Saved entries:
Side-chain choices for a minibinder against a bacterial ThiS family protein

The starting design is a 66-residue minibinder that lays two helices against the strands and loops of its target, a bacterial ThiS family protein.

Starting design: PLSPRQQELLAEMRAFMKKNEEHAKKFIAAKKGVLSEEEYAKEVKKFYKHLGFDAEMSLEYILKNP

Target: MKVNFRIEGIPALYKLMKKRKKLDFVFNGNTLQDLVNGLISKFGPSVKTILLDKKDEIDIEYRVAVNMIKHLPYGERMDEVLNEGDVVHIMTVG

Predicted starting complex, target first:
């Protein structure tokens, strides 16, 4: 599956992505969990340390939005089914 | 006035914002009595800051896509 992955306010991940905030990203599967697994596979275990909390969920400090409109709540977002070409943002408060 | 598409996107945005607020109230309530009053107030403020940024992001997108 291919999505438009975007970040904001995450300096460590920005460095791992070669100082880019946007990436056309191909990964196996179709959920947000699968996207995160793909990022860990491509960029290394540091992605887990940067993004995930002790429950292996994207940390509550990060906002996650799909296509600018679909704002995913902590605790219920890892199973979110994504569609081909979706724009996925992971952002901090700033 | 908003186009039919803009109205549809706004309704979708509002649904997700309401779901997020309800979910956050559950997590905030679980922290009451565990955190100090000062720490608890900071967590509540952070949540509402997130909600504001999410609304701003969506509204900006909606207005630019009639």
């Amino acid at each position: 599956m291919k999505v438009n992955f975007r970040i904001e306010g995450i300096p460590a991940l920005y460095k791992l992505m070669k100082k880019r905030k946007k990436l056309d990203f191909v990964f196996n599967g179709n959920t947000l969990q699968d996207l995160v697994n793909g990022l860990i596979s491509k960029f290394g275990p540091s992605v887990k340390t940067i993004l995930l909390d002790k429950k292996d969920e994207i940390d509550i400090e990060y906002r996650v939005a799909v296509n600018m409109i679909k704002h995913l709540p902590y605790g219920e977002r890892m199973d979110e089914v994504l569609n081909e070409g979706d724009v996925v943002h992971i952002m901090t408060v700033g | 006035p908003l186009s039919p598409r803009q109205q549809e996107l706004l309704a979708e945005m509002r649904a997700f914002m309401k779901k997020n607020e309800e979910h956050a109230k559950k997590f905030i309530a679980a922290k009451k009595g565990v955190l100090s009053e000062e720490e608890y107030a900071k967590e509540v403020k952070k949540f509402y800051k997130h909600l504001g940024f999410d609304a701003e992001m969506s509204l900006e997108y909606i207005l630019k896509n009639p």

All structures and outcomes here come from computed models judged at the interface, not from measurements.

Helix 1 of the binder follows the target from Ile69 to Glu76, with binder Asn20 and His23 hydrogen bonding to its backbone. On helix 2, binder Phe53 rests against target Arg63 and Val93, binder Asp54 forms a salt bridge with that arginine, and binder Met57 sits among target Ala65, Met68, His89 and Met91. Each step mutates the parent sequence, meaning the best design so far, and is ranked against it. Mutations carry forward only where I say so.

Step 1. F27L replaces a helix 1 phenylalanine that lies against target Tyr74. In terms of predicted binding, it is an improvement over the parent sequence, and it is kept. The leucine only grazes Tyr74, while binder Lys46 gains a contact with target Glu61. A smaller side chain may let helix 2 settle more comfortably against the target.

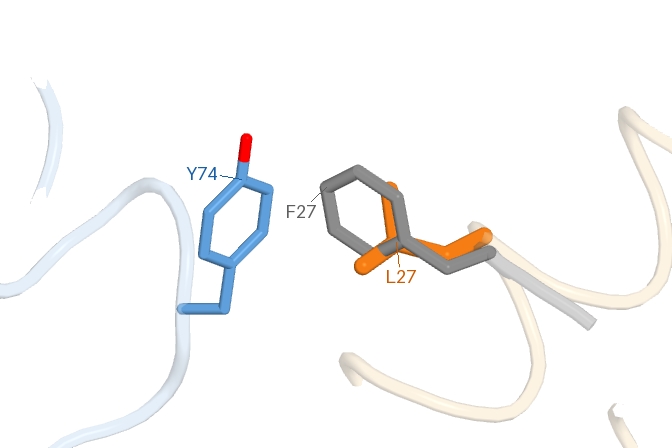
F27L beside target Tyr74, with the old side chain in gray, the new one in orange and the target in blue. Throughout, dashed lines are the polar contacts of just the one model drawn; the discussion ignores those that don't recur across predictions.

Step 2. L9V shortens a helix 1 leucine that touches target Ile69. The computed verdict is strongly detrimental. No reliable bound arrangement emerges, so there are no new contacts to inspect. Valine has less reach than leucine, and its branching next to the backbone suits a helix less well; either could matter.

- _WHAT YOU WILL DO_
Every line of the data should be copied as it stands, without the images.

- _THE ANSWER_
Side-chain choices for a minibinder against a bacterial ThiS family protein

The starting design is a 66-residue minibinder that lays two helices against the strands and loops of its target, a bacterial ThiS family protein.

Starting design: PLSPRQQELLAEMRAFMKKNEEHAKKFIAAKKGVLSEEEYAKEVKKFYKHLGFDAEMSLEYILKNP

Target: MKVNFRIEGIPALYKLMKKRKKLDFVFNGNTLQDLVNGLISKFGPSVKTILLDKKDEIDIEYRVAVNMIKHLPYGERMDEVLNEGDVVHIMTVG

Predicted starting complex, target first:
């Protein structure tokens, strides 16, 4: 599956992505969990340390939005089914 | 006035914002009595800051896509 992955306010991940905030990203599967697994596979275990909390969920400090409109709540977002070409943002408060 | 598409996107945005607020109230309530009053107030403020940024992001997108 291919999505438009975007970040904001995450300096460590920005460095791992070669100082880019946007990436056309191909990964196996179709959920947000699968996207995160793909990022860990491509960029290394540091992605887990940067993004995930002790429950292996994207940390509550990060906002996650799909296509600018679909704002995913902590605790219920890892199973979110994504569609081909979706724009996925992971952002901090700033 | 908003186009039919803009109205549809706004309704979708509002649904997700309401779901997020309800979910956050559950997590905030679980922290009451565990955190100090000062720490608890900071967590509540952070949540509402997130909600504001999410609304701003969506509204900006909606207005630019009639």
């Amino acid at each position: 599956m291919k999505v438009n992955f975007r970040i904001e306010g995450i300096p460590a991940l920005y460095k791992l992505m070669k100082k880019r905030k946007k990436l056309d990203f191909v990964f196996n599967g179709n959920t947000l969990q699968d996207l995160v697994n793909g990022l860990i596979s491509k960029f290394g275990p540091s992605v887990k340390t940067i993004l995930l909390d002790k429950k292996d969920e994207i940390d509550i400090e990060y906002r996650v939005a799909v296509n600018m409109i679909k704002h995913l709540p902590y605790g219920e977002r890892m199973d979110e089914v994504l569609n081909e070409g979706d724009v996925v943002h992971i952002m901090t408060v700033g | 006035p908003l186009s039919p598409r803009q109205q549809e996107l706004l309704a979708e945005m509002r649904a997700f914002m309401k779901k997020n607020e309800e979910h956050a109230k559950k997590f905030i309530a679980a922290k009451k009595g565990v955190l100090s009053e000062e720490e608890y107030a900071k967590e509540v403020k952070k949540f509402y800051k997130h909600l504001g940024f999410d609304a701003e992001m969506s509204l900006e997108y909606i207005l630019k896509n009639p």

All structures and outcomes here come from computed models judged at the interface, not from measurements.

Helix 1 of the binder follows the target from Ile69 to Glu76, with binder Asn20 and His23 hydrogen bonding to its backbone. On helix 2, binder Phe53 rests against target Arg63 and Val93, binder Asp54 forms a salt bridge with that arginine, and binder Met57 sits among target Ala65, Met68, His89 and Met91. Each step mutates the parent sequence, meaning the best design so far, and is ranked against it. Mutations carry forward only where I say so.

Step 1. F27L replaces a helix 1 phenylalanine that lies against target Tyr74. In terms of predicted binding, it is an improvement over the parent sequence, and it is kept. The leucine only grazes Tyr74, while binder Lys46 gains a contact with target Glu61. A smaller side chain may let helix 2 settle more comfortably against the target.

F27L beside target Tyr74, with the old side chain in gray, the new one in orange and the target in blue. Throughout, dashed lines are the polar contacts of just the one model drawn; the discussion ignores those that don't recur across predictions.

Step 2. L9V shortens a helix 1 leucine that touches target Ile69. The computed verdict is strongly detrimental. No reliable bound arrangement emerges, so there are no new contacts to inspect. Valine has less reach than leucine, and its branching next to the backbone suits a helix less well; either could matter.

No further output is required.